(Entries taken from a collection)
+ + + + +

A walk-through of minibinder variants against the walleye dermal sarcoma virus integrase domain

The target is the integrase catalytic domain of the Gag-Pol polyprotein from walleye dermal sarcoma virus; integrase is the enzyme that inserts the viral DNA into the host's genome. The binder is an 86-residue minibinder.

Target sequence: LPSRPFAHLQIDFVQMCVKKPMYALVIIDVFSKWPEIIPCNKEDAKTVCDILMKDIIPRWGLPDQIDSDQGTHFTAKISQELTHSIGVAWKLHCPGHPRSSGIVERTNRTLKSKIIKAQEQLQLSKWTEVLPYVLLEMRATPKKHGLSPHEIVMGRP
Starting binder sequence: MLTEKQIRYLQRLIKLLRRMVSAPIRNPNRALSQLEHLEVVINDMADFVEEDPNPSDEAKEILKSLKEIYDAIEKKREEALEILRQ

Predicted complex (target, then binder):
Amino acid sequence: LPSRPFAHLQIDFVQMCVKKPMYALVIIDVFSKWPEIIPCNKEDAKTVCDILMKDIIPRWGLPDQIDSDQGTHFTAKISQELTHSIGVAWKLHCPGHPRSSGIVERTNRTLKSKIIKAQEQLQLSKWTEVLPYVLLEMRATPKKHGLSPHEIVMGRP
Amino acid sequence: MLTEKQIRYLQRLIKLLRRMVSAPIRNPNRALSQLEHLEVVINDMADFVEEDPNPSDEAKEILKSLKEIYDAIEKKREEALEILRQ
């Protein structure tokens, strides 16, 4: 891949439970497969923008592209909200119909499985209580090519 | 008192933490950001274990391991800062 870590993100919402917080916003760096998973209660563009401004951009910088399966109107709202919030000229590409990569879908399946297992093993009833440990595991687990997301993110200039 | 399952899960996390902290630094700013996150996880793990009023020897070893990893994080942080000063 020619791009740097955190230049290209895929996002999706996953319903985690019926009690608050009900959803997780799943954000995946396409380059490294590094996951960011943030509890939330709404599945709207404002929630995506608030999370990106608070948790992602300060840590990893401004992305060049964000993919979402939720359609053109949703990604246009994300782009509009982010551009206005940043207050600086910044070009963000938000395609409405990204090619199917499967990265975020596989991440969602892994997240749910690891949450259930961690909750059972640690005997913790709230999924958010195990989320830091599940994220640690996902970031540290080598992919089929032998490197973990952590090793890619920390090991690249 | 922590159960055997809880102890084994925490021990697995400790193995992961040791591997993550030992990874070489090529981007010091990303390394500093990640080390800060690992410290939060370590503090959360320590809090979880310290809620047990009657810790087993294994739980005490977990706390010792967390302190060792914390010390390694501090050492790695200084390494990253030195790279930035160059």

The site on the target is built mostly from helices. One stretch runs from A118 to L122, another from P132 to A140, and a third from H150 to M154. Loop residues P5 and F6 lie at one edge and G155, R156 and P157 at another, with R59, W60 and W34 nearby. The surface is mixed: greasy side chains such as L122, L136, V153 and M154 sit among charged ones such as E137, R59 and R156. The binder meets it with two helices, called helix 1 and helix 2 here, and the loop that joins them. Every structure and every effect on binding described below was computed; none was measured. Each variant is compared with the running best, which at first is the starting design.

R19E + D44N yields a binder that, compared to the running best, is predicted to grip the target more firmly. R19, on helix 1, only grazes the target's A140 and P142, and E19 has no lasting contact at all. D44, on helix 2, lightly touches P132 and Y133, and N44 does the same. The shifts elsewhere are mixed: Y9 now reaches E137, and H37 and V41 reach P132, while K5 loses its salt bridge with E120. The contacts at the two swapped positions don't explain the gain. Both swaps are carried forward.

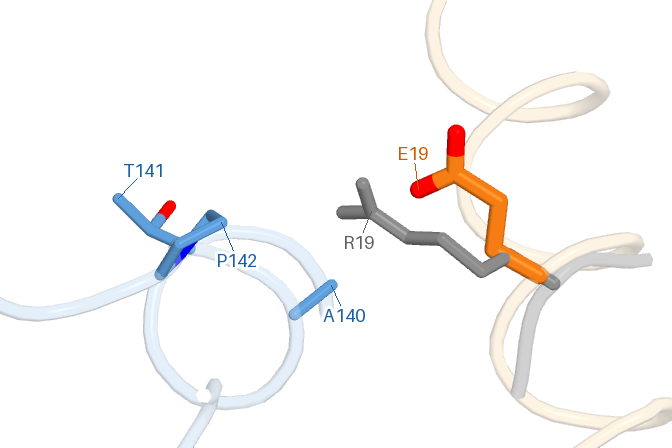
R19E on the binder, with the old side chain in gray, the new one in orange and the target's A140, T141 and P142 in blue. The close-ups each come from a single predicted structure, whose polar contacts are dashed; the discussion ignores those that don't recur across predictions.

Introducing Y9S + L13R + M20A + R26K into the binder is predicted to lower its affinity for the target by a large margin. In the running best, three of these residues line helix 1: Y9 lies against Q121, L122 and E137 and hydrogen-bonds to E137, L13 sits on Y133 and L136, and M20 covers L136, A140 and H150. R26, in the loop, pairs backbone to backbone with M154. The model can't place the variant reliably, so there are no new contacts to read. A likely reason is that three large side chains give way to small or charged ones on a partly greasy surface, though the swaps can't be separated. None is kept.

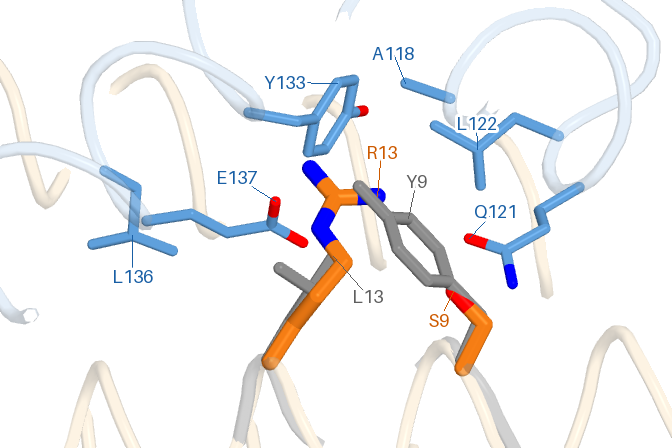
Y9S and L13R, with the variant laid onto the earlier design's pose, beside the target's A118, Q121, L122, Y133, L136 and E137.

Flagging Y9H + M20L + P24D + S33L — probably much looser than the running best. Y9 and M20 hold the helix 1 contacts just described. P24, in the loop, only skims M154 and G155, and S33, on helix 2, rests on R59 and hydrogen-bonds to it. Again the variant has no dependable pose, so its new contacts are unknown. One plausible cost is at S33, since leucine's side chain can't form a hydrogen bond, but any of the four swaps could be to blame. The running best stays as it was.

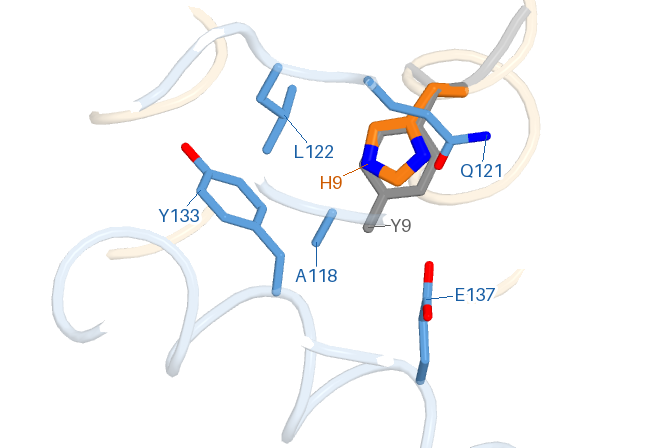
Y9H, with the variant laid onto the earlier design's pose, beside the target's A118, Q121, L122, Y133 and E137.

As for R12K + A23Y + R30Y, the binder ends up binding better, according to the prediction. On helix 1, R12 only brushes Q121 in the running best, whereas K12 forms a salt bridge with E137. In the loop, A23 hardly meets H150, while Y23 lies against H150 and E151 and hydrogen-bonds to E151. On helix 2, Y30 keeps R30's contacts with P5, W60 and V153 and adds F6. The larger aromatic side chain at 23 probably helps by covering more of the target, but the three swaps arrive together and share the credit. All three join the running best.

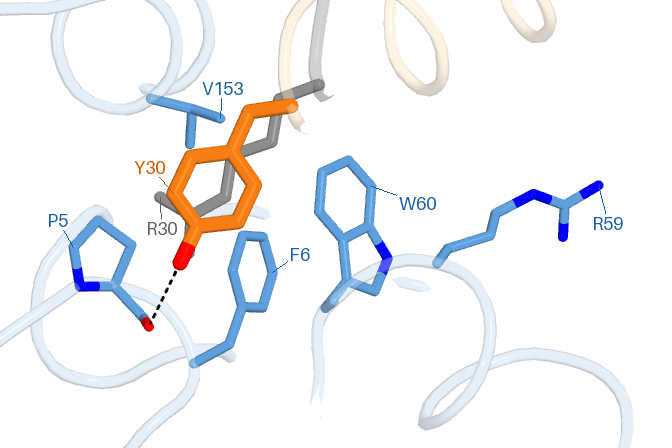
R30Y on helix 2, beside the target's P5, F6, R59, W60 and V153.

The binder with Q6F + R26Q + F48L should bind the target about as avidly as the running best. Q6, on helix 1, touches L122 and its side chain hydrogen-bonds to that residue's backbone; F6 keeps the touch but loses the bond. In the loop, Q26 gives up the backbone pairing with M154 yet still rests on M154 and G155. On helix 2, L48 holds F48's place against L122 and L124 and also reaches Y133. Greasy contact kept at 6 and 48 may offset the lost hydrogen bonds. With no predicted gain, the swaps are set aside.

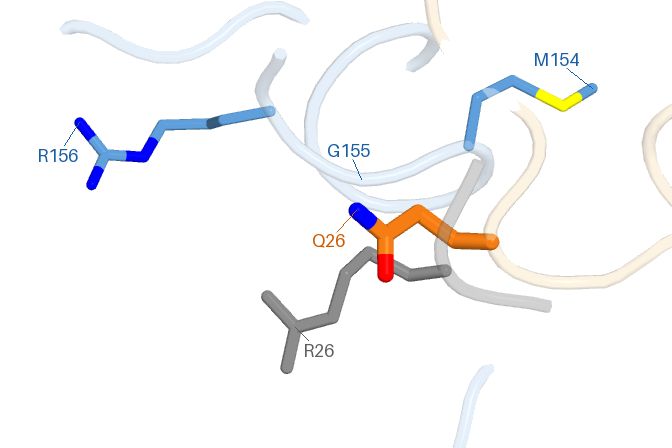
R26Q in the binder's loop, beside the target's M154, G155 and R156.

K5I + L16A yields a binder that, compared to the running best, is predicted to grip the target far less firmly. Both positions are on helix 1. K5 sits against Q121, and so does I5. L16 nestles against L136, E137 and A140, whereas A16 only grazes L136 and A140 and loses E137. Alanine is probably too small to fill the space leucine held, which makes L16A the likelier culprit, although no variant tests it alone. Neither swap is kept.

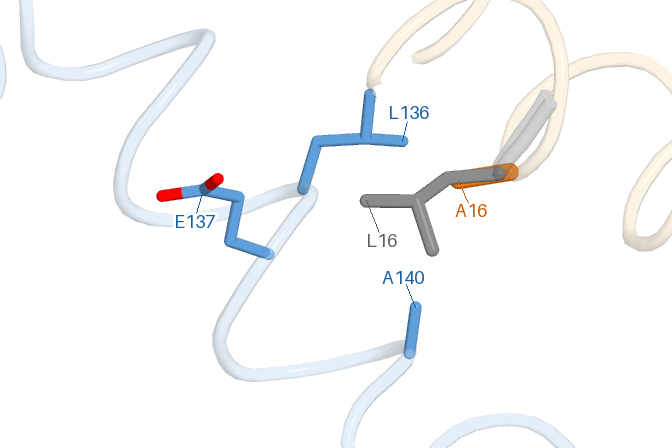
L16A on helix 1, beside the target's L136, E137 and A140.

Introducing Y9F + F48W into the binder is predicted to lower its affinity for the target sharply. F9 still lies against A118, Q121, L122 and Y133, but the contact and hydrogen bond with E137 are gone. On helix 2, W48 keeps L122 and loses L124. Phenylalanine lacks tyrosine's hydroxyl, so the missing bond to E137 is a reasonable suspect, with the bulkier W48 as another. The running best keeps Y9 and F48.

+ + + + +

> **What this task involves**: Please write out all the data word for word, but keep every picture out.

> **Task solution**:
A walk-through of minibinder variants against the walleye dermal sarcoma virus integrase domain

The target is the integrase catalytic domain of the Gag-Pol polyprotein from walleye dermal sarcoma virus; integrase is the enzyme that inserts the viral DNA into the host's genome. The binder is an 86-residue minibinder.

Target sequence: LPSRPFAHLQIDFVQMCVKKPMYALVIIDVFSKWPEIIPCNKEDAKTVCDILMKDIIPRWGLPDQIDSDQGTHFTAKISQELTHSIGVAWKLHCPGHPRSSGIVERTNRTLKSKIIKAQEQLQLSKWTEVLPYVLLEMRATPKKHGLSPHEIVMGRP
Starting binder sequence: MLTEKQIRYLQRLIKLLRRMVSAPIRNPNRALSQLEHLEVVINDMADFVEEDPNPSDEAKEILKSLKEIYDAIEKKREEALEILRQ

Predicted complex (target, then binder):
Amino acid sequence: LPSRPFAHLQIDFVQMCVKKPMYALVIIDVFSKWPEIIPCNKEDAKTVCDILMKDIIPRWGLPDQIDSDQGTHFTAKISQELTHSIGVAWKLHCPGHPRSSGIVERTNRTLKSKIIKAQEQLQLSKWTEVLPYVLLEMRATPKKHGLSPHEIVMGRP
Amino acid sequence: MLTEKQIRYLQRLIKLLRRMVSAPIRNPNRALSQLEHLEVVINDMADFVEEDPNPSDEAKEILKSLKEIYDAIEKKREEALEILRQ
């Protein structure tokens, strides 16, 4: 891949439970497969923008592209909200119909499985209580090519 | 008192933490950001274990391991800062 870590993100919402917080916003760096998973209660563009401004951009910088399966109107709202919030000229590409990569879908399946297992093993009833440990595991687990997301993110200039 | 399952899960996390902290630094700013996150996880793990009023020897070893990893994080942080000063 020619791009740097955190230049290209895929996002999706996953319903985690019926009690608050009900959803997780799943954000995946396409380059490294590094996951960011943030509890939330709404599945709207404002929630995506608030999370990106608070948790992602300060840590990893401004992305060049964000993919979402939720359609053109949703990604246009994300782009509009982010551009206005940043207050600086910044070009963000938000395609409405990204090619199917499967990265975020596989991440969602892994997240749910690891949450259930961690909750059972640690005997913790709230999924958010195990989320830091599940994220640690996902970031540290080598992919089929032998490197973990952590090793890619920390090991690249 | 922590159960055997809880102890084994925490021990697995400790193995992961040791591997993550030992990874070489090529981007010091990303390394500093990640080390800060690992410290939060370590503090959360320590809090979880310290809620047990009657810790087993294994739980005490977990706390010792967390302190060792914390010390390694501090050492790695200084390494990253030195790279930035160059």

The site on the target is built mostly from helices. One stretch runs from A118 to L122, another from P132 to A140, and a third from H150 to M154. Loop residues P5 and F6 lie at one edge and G155, R156 and P157 at another, with R59, W60 and W34 nearby. The surface is mixed: greasy side chains such as L122, L136, V153 and M154 sit among charged ones such as E137, R59 and R156. The binder meets it with two helices, called helix 1 and helix 2 here, and the loop that joins them. Every structure and every effect on binding described below was computed; none was measured. Each variant is compared with the running best, which at first is the starting design.

R19E + D44N yields a binder that, compared to the running best, is predicted to grip the target more firmly. R19, on helix 1, only grazes the target's A140 and P142, and E19 has no lasting contact at all. D44, on helix 2, lightly touches P132 and Y133, and N44 does the same. The shifts elsewhere are mixed: Y9 now reaches E137, and H37 and V41 reach P132, while K5 loses its salt bridge with E120. The contacts at the two swapped positions don't explain the gain. Both swaps are carried forward.

R19E on the binder, with the old side chain in gray, the new one in orange and the target's A140, T141 and P142 in blue. The close-ups each come from a single predicted structure, whose polar contacts are dashed; the discussion ignores those that don't recur across predictions.

Introducing Y9S + L13R + M20A + R26K into the binder is predicted to lower its affinity for the target by a large margin. In the running best, three of these residues line helix 1: Y9 lies against Q121, L122 and E137 and hydrogen-bonds to E137, L13 sits on Y133 and L136, and M20 covers L136, A140 and H150. R26, in the loop, pairs backbone to backbone with M154. The model can't place the variant reliably, so there are no new contacts to read. A likely reason is that three large side chains give way to small or charged ones on a partly greasy surface, though the swaps can't be separated. None is kept.

Y9S and L13R, with the variant laid onto the earlier design's pose, beside the target's A118, Q121, L122, Y133, L136 and E137.

Flagging Y9H + M20L + P24D + S33L — probably much looser than the running best. Y9 and M20 hold the helix 1 contacts just described. P24, in the loop, only skims M154 and G155, and S33, on helix 2, rests on R59 and hydrogen-bonds to it. Again the variant has no dependable pose, so its new contacts are unknown. One plausible cost is at S33, since leucine's side chain can't form a hydrogen bond, but any of the four swaps could be to blame. The running best stays as it was.

Y9H, with the variant laid onto the earlier design's pose, beside the target's A118, Q121, L122, Y133 and E137.

As for R12K + A23Y + R30Y, the binder ends up binding better, according to the prediction. On helix 1, R12 only brushes Q121 in the running best, whereas K12 forms a salt bridge with E137. In the loop, A23 hardly meets H150, while Y23 lies against H150 and E151 and hydrogen-bonds to E151. On helix 2, Y30 keeps R30's contacts with P5, W60 and V153 and adds F6. The larger aromatic side chain at 23 probably helps by covering more of the target, but the three swaps arrive together and share the credit. All three join the running best.

R30Y on helix 2, beside the target's P5, F6, R59, W60 and V153.

The binder with Q6F + R26Q + F48L should bind the target about as avidly as the running best. Q6, on helix 1, touches L122 and its side chain hydrogen-bonds to that residue's backbone; F6 keeps the touch but loses the bond. In the loop, Q26 gives up the backbone pairing with M154 yet still rests on M154 and G155. On helix 2, L48 holds F48's place against L122 and L124 and also reaches Y133. Greasy contact kept at 6 and 48 may offset the lost hydrogen bonds. With no predicted gain, the swaps are set aside.

R26Q in the binder's loop, beside the target's M154, G155 and R156.

K5I + L16A yields a binder that, compared to the running best, is predicted to grip the target far less firmly. Both positions are on helix 1. K5 sits against Q121, and so does I5. L16 nestles against L136, E137 and A140, whereas A16 only grazes L136 and A140 and loses E137. Alanine is probably too small to fill the space leucine held, which makes L16A the likelier culprit, although no variant tests it alone. Neither swap is kept.

L16A on helix 1, beside the target's L136, E137 and A140.

Introducing Y9F + F48W into the binder is predicted to lower its affinity for the target sharply. F9 still lies against A118, Q121, L122 and Y133, but the contact and hydrogen bond with E137 are gone. On helix 2, W48 keeps L122 and loses L124. Phenylalanine lacks tyrosine's hydroxyl, so the missing bond to E137 is a reasonable suspect, with the bulkier W48 as another. The running best keeps Y9 and F48.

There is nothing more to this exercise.